From weird science to Winston Churchill. Here's what caught our eye in health on Twitter.
Here at home:
- In National Autism Month, an insight into what it’s like for a teenager living with autism (via @KayFSheldon).
- For Bowel Cancer Awareness Month, a reminder of the symptoms of bowel cancer from @SherrillBeatBC.
- Pyjama fairies. Making children’s hospital stays friendlier (BBC news story shared by @VictoriBleazard).
- @CR_UK blog on variations in people’s knowledge of which cancers are linked to alcohol.
- What Twitter activity can tell us about the public debate on the future of the NHS (via @swainjo).
- The @HealthFdn explores the reasons for the provider deficit.
- Always handy (and always growing) – the latest version of @nhsconfed’s NHS Acronym Buster.

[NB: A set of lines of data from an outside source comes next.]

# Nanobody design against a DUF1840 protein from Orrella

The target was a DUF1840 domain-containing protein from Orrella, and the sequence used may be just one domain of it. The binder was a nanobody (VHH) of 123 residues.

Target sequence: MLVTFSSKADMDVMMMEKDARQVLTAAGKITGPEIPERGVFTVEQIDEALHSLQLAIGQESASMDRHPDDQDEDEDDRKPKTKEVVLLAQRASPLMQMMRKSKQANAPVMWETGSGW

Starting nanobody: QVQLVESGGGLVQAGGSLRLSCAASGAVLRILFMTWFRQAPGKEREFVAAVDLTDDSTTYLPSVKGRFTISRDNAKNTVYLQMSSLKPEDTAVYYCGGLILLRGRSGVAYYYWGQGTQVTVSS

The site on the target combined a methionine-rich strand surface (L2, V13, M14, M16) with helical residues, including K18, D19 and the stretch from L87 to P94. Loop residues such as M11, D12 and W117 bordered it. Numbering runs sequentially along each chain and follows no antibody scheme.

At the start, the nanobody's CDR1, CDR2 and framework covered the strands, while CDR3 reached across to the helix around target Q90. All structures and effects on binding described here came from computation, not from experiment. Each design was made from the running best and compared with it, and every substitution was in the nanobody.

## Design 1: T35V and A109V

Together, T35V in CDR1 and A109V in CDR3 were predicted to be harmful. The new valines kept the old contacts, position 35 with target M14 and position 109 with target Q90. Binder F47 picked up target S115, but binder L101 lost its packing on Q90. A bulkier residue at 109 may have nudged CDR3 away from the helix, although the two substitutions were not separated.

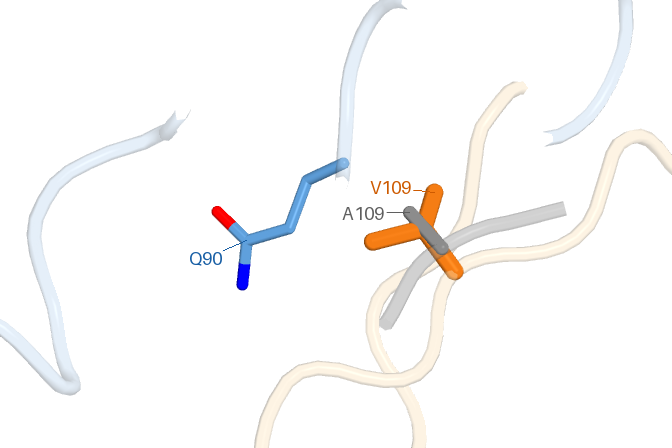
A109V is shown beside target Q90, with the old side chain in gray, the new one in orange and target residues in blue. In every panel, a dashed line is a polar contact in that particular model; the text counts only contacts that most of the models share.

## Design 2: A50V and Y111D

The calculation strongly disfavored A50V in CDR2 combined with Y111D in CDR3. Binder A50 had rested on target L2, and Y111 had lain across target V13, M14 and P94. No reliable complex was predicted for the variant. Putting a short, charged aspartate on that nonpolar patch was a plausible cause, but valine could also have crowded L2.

- While @RichardTaunt and @DrDKilroy bust some NHS jargon too.
From around the world:
- Many of the medicines we take were only tested on men. Alyson McGregor discusses the implications for women in her @TEDTalks.
- How your e-health records could change genetics research (via rahman_nazneen).
- Drones are being used to accelerate HIV testing and diagnosis in Malawi (via @guardian).
- Why Nestlé is starting to behave like big pharma (via @RebeccaDRobbins).
And finally…
- The note Winston Churchill’s doctor gave him for his stay in the US during prohibition (via @rogerkimball).
- And some weird science - the curator forced to kill their out-of-control bio-art exhibit.